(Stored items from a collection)
══════

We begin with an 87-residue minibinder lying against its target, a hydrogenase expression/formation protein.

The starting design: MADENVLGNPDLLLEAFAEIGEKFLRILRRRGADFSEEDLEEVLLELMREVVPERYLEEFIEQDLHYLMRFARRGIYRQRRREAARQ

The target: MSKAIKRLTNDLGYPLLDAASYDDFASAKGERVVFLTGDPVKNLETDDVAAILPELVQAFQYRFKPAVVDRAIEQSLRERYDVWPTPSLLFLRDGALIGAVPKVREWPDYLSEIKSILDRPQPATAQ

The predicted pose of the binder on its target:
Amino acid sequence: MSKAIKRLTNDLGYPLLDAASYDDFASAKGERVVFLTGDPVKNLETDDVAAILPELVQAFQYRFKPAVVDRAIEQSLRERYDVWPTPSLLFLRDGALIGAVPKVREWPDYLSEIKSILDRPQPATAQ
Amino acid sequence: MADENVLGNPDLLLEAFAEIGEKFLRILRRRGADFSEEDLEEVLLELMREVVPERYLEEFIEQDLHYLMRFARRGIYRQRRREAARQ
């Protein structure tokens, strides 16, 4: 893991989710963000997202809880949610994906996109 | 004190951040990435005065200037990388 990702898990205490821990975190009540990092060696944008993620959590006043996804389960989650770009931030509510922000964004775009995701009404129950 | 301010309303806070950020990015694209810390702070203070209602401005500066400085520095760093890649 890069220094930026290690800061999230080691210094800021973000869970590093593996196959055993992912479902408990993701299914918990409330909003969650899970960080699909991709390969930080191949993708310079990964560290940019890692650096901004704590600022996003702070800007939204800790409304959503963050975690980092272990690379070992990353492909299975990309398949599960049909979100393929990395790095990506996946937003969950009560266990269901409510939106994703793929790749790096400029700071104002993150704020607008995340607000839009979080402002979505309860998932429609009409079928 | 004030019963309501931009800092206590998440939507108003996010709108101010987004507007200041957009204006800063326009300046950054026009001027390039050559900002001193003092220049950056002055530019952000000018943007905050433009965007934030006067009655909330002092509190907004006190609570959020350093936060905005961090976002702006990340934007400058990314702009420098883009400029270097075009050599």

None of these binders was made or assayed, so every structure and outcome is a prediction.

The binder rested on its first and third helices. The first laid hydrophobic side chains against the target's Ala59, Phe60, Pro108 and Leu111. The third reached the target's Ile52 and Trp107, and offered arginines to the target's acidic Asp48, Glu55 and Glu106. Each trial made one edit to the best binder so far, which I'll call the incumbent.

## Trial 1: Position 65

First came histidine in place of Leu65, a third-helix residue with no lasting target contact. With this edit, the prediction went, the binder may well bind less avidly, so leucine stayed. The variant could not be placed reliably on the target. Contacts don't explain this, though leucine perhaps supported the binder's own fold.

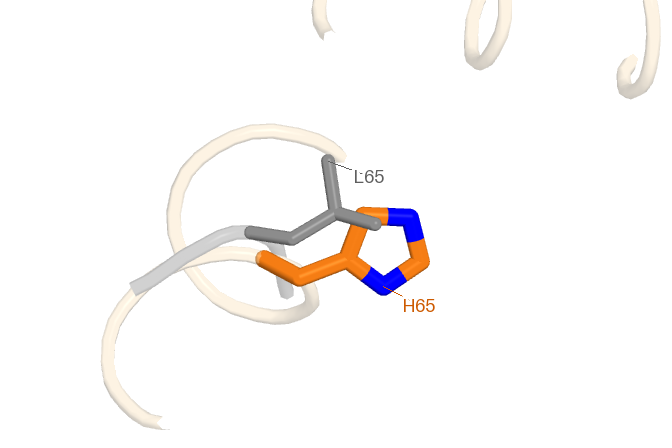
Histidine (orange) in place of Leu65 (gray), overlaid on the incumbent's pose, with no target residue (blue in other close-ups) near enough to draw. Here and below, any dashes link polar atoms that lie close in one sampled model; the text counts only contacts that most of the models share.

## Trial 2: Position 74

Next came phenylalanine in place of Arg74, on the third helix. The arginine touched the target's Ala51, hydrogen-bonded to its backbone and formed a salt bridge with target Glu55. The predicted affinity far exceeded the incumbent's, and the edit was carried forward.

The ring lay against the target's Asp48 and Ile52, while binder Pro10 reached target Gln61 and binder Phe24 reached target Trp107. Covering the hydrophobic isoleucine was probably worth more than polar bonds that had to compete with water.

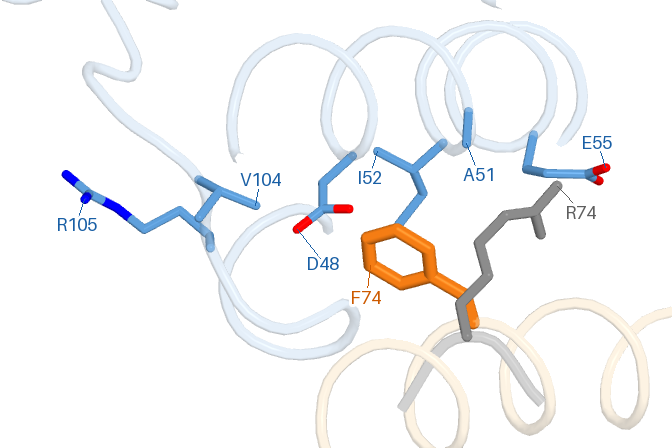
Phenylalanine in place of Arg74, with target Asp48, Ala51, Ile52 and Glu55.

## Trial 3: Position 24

══════

→ **TASK BRIEF**
The whole of the data needs to be copied word for word, though not its pictures.

→ **TASK OUTPUT**
We begin with an 87-residue minibinder lying against its target, a hydrogenase expression/formation protein.

The starting design: MADENVLGNPDLLLEAFAEIGEKFLRILRRRGADFSEEDLEEVLLELMREVVPERYLEEFIEQDLHYLMRFARRGIYRQRRREAARQ

The target: MSKAIKRLTNDLGYPLLDAASYDDFASAKGERVVFLTGDPVKNLETDDVAAILPELVQAFQYRFKPAVVDRAIEQSLRERYDVWPTPSLLFLRDGALIGAVPKVREWPDYLSEIKSILDRPQPATAQ

The predicted pose of the binder on its target:
Amino acid sequence: MSKAIKRLTNDLGYPLLDAASYDDFASAKGERVVFLTGDPVKNLETDDVAAILPELVQAFQYRFKPAVVDRAIEQSLRERYDVWPTPSLLFLRDGALIGAVPKVREWPDYLSEIKSILDRPQPATAQ
Amino acid sequence: MADENVLGNPDLLLEAFAEIGEKFLRILRRRGADFSEEDLEEVLLELMREVVPERYLEEFIEQDLHYLMRFARRGIYRQRRREAARQ
């Protein structure tokens, strides 16, 4: 893991989710963000997202809880949610994906996109 | 004190951040990435005065200037990388 990702898990205490821990975190009540990092060696944008993620959590006043996804389960989650770009931030509510922000964004775009995701009404129950 | 301010309303806070950020990015694209810390702070203070209602401005500066400085520095760093890649 890069220094930026290690800061999230080691210094800021973000869970590093593996196959055993992912479902408990993701299914918990409330909003969650899970960080699909991709390969930080191949993708310079990964560290940019890692650096901004704590600022996003702070800007939204800790409304959503963050975690980092272990690379070992990353492909299975990309398949599960049909979100393929990395790095990506996946937003969950009560266990269901409510939106994703793929790749790096400029700071104002993150704020607008995340607000839009979080402002979505309860998932429609009409079928 | 004030019963309501931009800092206590998440939507108003996010709108101010987004507007200041957009204006800063326009300046950054026009001027390039050559900002001193003092220049950056002055530019952000000018943007905050433009965007934030006067009655909330002092509190907004006190609570959020350093936060905005961090976002702006990340934007400058990314702009420098883009400029270097075009050599």

None of these binders was made or assayed, so every structure and outcome is a prediction.

The binder rested on its first and third helices. The first laid hydrophobic side chains against the target's Ala59, Phe60, Pro108 and Leu111. The third reached the target's Ile52 and Trp107, and offered arginines to the target's acidic Asp48, Glu55 and Glu106. Each trial made one edit to the best binder so far, which I'll call the incumbent.

## Trial 1: Position 65

First came histidine in place of Leu65, a third-helix residue with no lasting target contact. With this edit, the prediction went, the binder may well bind less avidly, so leucine stayed. The variant could not be placed reliably on the target. Contacts don't explain this, though leucine perhaps supported the binder's own fold.

Histidine (orange) in place of Leu65 (gray), overlaid on the incumbent's pose, with no target residue (blue in other close-ups) near enough to draw. Here and below, any dashes link polar atoms that lie close in one sampled model; the text counts only contacts that most of the models share.

## Trial 2: Position 74

Next came phenylalanine in place of Arg74, on the third helix. The arginine touched the target's Ala51, hydrogen-bonded to its backbone and formed a salt bridge with target Glu55. The predicted affinity far exceeded the incumbent's, and the edit was carried forward.

The ring lay against the target's Asp48 and Ile52, while binder Pro10 reached target Gln61 and binder Phe24 reached target Trp107. Covering the hydrophobic isoleucine was probably worth more than polar bonds that had to compete with water.

Phenylalanine in place of Arg74, with target Asp48, Ala51, Ile52 and Glu55.

## Trial 3: Position 24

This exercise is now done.